Look below for the line with "The mutation L37Q", then give it again exactly, along with every line that comes after it, the final line included.

Source data:
========================
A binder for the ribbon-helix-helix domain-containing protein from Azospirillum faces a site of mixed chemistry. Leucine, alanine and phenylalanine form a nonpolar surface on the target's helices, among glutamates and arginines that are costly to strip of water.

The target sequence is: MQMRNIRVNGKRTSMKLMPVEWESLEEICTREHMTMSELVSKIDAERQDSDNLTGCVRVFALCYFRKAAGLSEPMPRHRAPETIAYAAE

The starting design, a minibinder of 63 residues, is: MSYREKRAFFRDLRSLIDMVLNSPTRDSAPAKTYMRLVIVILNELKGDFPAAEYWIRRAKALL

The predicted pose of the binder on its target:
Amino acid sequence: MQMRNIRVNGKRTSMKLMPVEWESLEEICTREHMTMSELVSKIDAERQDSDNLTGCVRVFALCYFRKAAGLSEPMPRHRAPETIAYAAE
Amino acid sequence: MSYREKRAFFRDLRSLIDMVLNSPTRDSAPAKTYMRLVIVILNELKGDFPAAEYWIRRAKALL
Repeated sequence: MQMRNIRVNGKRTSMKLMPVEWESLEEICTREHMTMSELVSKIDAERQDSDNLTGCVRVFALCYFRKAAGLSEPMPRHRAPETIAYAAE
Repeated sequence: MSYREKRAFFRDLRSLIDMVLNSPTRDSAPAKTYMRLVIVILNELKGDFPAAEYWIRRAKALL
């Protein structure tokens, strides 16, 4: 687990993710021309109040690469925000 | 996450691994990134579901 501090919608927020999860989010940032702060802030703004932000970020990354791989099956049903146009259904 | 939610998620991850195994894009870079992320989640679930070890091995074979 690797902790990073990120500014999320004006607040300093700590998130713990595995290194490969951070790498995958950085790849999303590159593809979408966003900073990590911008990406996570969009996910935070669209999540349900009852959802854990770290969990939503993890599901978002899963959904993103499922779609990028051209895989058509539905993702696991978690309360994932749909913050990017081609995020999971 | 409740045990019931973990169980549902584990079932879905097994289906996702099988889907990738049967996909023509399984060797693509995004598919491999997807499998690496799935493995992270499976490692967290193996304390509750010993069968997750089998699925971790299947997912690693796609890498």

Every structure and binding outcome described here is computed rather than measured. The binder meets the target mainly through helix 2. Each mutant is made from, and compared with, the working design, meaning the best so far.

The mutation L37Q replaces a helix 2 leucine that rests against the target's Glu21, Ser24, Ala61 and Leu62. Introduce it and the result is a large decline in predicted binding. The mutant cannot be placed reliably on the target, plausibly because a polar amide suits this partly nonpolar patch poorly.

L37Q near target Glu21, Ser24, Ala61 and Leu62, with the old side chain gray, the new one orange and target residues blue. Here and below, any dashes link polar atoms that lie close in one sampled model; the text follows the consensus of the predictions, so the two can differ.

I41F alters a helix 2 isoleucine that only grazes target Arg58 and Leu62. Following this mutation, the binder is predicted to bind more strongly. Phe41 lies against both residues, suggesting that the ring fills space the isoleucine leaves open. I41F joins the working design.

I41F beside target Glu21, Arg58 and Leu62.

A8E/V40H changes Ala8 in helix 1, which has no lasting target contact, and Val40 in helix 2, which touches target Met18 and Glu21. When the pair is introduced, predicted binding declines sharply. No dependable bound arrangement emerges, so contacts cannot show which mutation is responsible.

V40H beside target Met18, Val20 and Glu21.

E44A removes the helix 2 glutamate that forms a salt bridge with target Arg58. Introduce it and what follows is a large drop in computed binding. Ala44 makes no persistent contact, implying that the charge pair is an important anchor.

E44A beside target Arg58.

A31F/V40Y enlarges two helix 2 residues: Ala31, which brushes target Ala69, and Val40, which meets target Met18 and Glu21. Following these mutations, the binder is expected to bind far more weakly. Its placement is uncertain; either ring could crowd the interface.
========================
* [Solution for this problem]
The mutation L37Q replaces a helix 2 leucine that rests against the target's Glu21, Ser24, Ala61 and Leu62. Introduce it and the result is a large decline in predicted binding. The mutant cannot be placed reliably on the target, plausibly because a polar amide suits this partly nonpolar patch poorly.

L37Q near target Glu21, Ser24, Ala61 and Leu62, with the old side chain gray, the new one orange and target residues blue. Here and below, any dashes link polar atoms that lie close in one sampled model; the text follows the consensus of the predictions, so the two can differ.

I41F alters a helix 2 isoleucine that only grazes target Arg58 and Leu62. Following this mutation, the binder is predicted to bind more strongly. Phe41 lies against both residues, suggesting that the ring fills space the isoleucine leaves open. I41F joins the working design.

I41F beside target Glu21, Arg58 and Leu62.

A8E/V40H changes Ala8 in helix 1, which has no lasting target contact, and Val40 in helix 2, which touches target Met18 and Glu21. When the pair is introduced, predicted binding declines sharply. No dependable bound arrangement emerges, so contacts cannot show which mutation is responsible.

V40H beside target Met18, Val20 and Glu21.

E44A removes the helix 2 glutamate that forms a salt bridge with target Arg58. Introduce it and what follows is a large drop in computed binding. Ala44 makes no persistent contact, implying that the charge pair is an important anchor.

E44A beside target Arg58.

A31F/V40Y enlarges two helix 2 residues: Ala31, which brushes target Ala69, and Val40, which meets target Met18 and Glu21. Following these mutations, the binder is expected to bind far more weakly. Its placement is uncertain; either ring could crowd the interface.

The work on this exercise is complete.